Plan Before Financing

Planning your new restaurant involves a lot of research and preparation. Financing your restaurant is no different. If this is your first restaurant endeavor, you will undoubtedly need to work even harder to convince your lenders—whether they are bankers, investors, or family members—that your business plan will be successful. Consider the following tips as you prepare to explore your financing options:

  • Maximize your own investment. Successful restauranteurs have invested themselves in their business, both personally and financially. Be sure you commit your own money before asking anyone else to do so. This indicates your commitment and lowers the amount you may need to borrow. Demonstrating vested interest makes you a more likely candidate for loans, as well.
  • Record all pertinent experience. Any experience in the food service industry, business management, accounting or culinary arts are important—even better if you have managed or started a successful restaurant in your past. Investors will study your past performance when determining whether to grant your loan request. Experience also prepares you for the rigors of running a restaurant.
  • Assess your location. Restaurants can fail simply because of location. Sometimes lenders refuse to grant financing options simply because of a historically poor location. Additionally, make sure you can afford the lease or mortgage terms in your chosen location before starting your restaurant. » More on Choosing a Location for Your New Restaurant
  • Develop a business plan. The business plan gives a general description and purpose of the restaurant, providing research and insight to support the restaurant concept. A business plan is integral to gaining financial support from lending institutions, as well as educating and preparing the restaurant owners and operators.

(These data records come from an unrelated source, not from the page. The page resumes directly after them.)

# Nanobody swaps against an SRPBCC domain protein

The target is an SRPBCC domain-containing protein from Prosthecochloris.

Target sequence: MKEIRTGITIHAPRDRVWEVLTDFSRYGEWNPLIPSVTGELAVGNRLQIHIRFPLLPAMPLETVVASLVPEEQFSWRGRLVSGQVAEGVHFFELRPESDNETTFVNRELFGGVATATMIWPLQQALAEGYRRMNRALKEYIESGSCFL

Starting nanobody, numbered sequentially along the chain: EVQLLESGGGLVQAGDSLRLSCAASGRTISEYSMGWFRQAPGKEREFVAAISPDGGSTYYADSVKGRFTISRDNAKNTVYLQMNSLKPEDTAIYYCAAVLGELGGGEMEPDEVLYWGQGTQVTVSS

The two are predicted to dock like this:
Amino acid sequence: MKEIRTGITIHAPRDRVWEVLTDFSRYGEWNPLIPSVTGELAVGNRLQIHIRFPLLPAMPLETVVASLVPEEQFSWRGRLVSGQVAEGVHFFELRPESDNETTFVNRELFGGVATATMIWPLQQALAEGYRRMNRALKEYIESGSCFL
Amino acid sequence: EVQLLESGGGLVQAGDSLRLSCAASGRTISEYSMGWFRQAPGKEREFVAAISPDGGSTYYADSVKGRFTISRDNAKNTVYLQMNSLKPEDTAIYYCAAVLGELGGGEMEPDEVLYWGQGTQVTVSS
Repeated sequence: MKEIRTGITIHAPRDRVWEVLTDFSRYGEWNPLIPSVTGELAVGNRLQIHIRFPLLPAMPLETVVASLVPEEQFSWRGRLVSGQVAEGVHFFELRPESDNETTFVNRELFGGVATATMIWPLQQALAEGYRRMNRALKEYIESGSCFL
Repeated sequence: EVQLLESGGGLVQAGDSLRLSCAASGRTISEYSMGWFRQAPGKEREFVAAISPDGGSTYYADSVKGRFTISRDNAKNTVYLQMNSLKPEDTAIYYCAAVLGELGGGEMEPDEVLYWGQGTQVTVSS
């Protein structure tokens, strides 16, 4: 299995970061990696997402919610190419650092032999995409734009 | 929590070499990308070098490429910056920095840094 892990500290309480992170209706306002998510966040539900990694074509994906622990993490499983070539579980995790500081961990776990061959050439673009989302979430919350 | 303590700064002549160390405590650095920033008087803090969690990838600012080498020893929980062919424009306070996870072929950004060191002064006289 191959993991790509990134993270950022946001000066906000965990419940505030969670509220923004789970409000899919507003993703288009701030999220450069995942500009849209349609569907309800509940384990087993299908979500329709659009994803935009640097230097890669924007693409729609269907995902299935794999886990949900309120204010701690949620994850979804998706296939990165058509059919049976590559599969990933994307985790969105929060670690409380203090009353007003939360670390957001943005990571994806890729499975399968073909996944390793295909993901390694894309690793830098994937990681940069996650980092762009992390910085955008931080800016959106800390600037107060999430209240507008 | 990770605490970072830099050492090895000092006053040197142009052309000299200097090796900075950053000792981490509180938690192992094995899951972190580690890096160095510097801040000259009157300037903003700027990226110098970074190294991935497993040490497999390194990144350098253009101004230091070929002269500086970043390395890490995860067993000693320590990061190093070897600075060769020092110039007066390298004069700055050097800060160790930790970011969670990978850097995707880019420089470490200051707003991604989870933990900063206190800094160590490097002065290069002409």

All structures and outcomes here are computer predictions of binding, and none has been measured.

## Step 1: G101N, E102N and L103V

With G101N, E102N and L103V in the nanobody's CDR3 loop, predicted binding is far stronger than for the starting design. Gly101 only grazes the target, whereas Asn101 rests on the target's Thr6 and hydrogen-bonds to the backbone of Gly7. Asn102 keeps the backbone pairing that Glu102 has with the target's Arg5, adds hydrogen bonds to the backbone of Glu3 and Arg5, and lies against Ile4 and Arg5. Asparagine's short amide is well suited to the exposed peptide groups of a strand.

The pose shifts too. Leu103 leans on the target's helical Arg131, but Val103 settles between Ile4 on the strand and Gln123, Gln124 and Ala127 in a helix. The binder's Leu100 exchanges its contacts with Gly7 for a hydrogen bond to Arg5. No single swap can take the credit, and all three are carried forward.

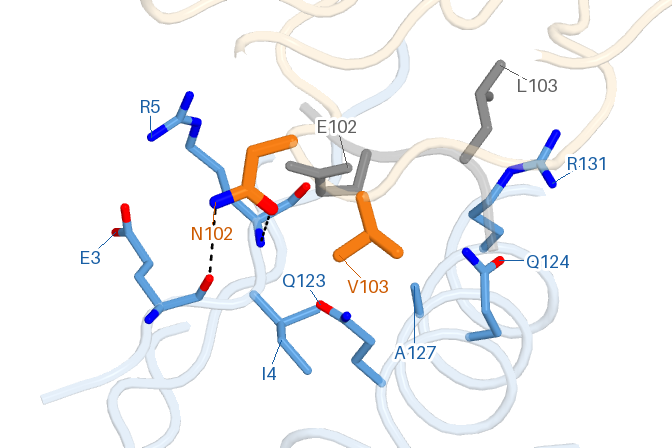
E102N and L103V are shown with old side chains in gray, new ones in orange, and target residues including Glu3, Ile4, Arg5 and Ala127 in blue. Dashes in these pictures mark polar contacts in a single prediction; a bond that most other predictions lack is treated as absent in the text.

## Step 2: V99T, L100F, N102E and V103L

Explore Your Financing Options

Once you have an estimate of your restaurant’s start-up costs, you can approach the matter of financing your new business. Some people have all the necessary cash on hand already, or perhaps plan on using their retirement savings to fund their new business. However, chances are good that you will need to borrow the majority of your start-up capital. The following list outlines the most common options for an owner looking to fund a new restaurant:

Traditional Bank Loans

Commercial bank loans are the most common form of start-up funding for aspiring businesses. However, securing a loan from a bank as a first-time restaurant owner has its challenges:

  • Inherent risk factor. Commercial banks typically find start-up restaurants extremely risky to finance, since more than 25% of new restaurants fail within the first year of opening. Bank loans are risky for restaurant owners as well. If the restaurant business does go under, the owner is still responsible for repaying the loan.
  • Bias against first-time owners. Lenders examine restaurant loan applications closely, and first-time owners usually confront skeptical lenders when presenting their business plans. For subsequent openings, the process becomes much easier. Lending institutions prefer applicants who can submit evidence of successful past performance.
  • Probability of rejection. Many restaurant owners are rejected for loans the first time. Do not be afraid to try again at a different bank. With every attempt, refine your argument and perfect your business plan. It may take a while, but perseverance will usually reward you with the loan you need. 

SBA Loan Programs

When turned down for a typical commercial bank loan, or when looking for additional loan resources, many restauranteurs turn to SBA loans. The SBA—the U.S. Small Business Administration—does not offer loans directly, but guarantees loans made by private and public institutions. Thousands of American banks grant SBA loans, and even the same bank that dismissed your application for a traditional loan may be able to grant an SBA loan. Factors affecting eligibility for an SBA loan include the type of business, the size of the business, how the funds will be used and the availability of funds from other sources, such as personal financing or investors. Below are the most common forms of SBA loans:

Apply for a Personal Loan: Personal loans–like home equity loans—can be a help to first-time restaurant owners looking for extra funding. Many lenders like to see the candidate personally invested in the business plan, so a loan like this can help provide a little more of that starting investment.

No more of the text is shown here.